Axiomatic and Erdős-Moon approaches to tournament rankings
Sergei Nokhrin, Mikhail Patrakeev
TL;DR
The paper studies how to rank players in tournaments under fairness axioms by merging the Erdős–Moon injective-minimization approach with axiomatic constraints. It defines the Erdős–Moon number $\mathsf{EMN}(\mathcal{A})$ as the worst-case minimum backward-arc proportion across all finite tournaments for rankings satisfying $\mathcal{A}$, and proves $\mathsf{EMN}(\mathsf{Cop})=\mathsf{EMN}(\mathsf{sCop})=3/4$, with several axioms remaining open. A fixed-point recalculation framework on simplicial rankings is developed to produce $\mathcal{A}$-fair rankings, and it is shown that every finite tournament admits a linear fair ranking (hence a spectral fair ranking) via appropriate recalculations. The exact value for the Copeland-related axioms is established as tight, using constructive lower-bound examples that approach $3/4$, which highlights a fundamental trade-off between axiomatic fairness and backward-arc minimization in ranking tournaments.
Abstract
Tournament ranking is a function that assigns each vertex of a tournament (i.e., a directed graph without loops, in which each pair of different vertexes is connected by exactly one arc) a number called the rank of the vertex.
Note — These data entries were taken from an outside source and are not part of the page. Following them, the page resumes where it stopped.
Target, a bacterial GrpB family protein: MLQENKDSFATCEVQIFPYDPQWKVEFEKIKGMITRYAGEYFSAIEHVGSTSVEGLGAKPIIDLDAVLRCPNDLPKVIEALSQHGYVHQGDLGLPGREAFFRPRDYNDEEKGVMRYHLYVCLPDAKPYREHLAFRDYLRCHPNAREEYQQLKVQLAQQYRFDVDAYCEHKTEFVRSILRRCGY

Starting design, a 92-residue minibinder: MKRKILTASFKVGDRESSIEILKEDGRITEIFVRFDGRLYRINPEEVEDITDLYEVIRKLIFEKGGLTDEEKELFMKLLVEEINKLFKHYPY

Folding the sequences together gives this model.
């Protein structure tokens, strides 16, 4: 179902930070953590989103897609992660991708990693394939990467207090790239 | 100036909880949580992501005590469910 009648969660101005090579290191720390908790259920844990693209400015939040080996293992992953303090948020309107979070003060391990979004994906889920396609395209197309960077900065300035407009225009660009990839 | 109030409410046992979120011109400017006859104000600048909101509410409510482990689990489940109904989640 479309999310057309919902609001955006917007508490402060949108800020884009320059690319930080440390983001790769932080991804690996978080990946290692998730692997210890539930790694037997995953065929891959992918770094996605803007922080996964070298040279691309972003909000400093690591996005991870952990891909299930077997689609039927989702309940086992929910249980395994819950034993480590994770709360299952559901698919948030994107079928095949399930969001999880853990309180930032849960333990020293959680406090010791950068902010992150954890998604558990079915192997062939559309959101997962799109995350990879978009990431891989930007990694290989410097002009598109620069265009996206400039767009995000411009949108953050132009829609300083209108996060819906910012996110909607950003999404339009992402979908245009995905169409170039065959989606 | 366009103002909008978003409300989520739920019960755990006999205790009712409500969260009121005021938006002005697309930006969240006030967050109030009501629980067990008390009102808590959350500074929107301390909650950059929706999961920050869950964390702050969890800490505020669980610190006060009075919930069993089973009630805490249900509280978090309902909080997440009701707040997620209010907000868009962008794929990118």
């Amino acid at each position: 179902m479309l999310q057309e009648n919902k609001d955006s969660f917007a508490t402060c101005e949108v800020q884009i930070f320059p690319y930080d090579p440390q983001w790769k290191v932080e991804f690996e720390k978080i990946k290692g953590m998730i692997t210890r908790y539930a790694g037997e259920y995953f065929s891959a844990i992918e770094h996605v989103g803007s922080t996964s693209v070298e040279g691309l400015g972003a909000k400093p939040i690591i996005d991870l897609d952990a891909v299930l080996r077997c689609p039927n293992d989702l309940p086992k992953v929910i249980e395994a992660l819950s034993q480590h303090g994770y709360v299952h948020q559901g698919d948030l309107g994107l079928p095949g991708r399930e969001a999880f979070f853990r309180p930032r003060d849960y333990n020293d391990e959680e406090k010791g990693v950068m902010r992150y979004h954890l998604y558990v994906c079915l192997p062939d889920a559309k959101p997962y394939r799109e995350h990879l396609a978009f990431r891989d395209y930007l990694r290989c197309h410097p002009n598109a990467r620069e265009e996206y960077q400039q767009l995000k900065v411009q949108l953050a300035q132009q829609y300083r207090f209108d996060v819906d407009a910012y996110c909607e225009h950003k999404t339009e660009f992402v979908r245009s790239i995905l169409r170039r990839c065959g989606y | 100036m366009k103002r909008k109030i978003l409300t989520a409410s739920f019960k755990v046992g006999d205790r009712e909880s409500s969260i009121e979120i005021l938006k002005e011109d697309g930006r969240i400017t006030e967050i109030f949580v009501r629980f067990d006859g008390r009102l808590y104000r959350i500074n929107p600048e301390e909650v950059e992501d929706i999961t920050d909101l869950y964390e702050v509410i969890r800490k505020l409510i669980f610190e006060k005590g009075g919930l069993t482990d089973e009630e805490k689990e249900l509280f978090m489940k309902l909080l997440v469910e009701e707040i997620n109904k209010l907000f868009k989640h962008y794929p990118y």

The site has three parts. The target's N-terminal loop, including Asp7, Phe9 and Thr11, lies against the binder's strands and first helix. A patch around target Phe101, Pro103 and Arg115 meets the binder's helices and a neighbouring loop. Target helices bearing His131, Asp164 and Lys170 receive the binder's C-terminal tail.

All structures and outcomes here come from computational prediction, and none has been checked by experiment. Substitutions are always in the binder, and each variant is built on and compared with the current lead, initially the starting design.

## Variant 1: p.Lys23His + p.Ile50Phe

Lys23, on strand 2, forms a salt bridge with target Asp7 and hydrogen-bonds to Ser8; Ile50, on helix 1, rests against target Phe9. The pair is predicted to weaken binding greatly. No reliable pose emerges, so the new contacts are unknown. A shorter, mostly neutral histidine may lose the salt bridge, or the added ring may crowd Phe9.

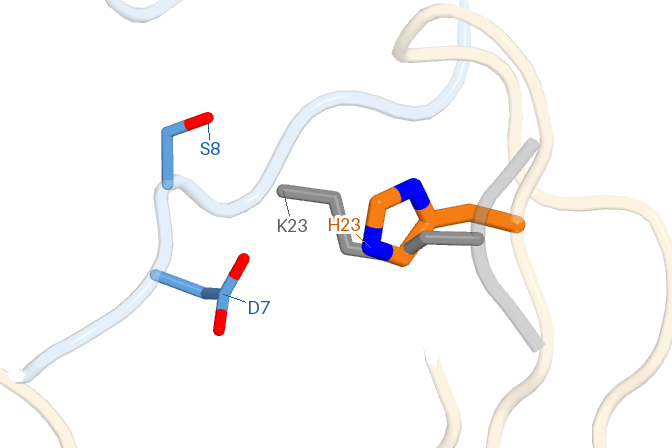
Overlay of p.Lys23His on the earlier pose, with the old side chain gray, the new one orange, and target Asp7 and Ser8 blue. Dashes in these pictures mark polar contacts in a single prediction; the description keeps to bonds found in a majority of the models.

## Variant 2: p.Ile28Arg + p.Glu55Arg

One of approaches to constructing tournament rankings suggests choosing a ranking that satisfies a fixed set of axioms. In another approach, proposed by Erdős and Moon, only injective rankings are considered, and among them, one that minimises the number of backward arcs is selected (an arc $x\to y$ is called backward iff the rank of $x$ is less than the rank of $y$). We combine these two approaches as follows: among the rankings that satisfy a fixed set of axioms, we choose one that minimises the number of backward arcs. The Erdős-Moon approach naturally leads to the question of how small the proportion of backward arcs can be guaranteed when using injective rankings. Erdős and Moon showed that the answer to this question is $1/2$. A similar question arises in our approach: how small the proportion of backward arcs can be guaranteed when using rankings that satisfy a set of axioms $\mathcal{A}$? We call this number the Erdős-Moon number of $\mathcal{A}$. We prove that the Erdős-Moon number of the Copeland axiom equals $3/4$.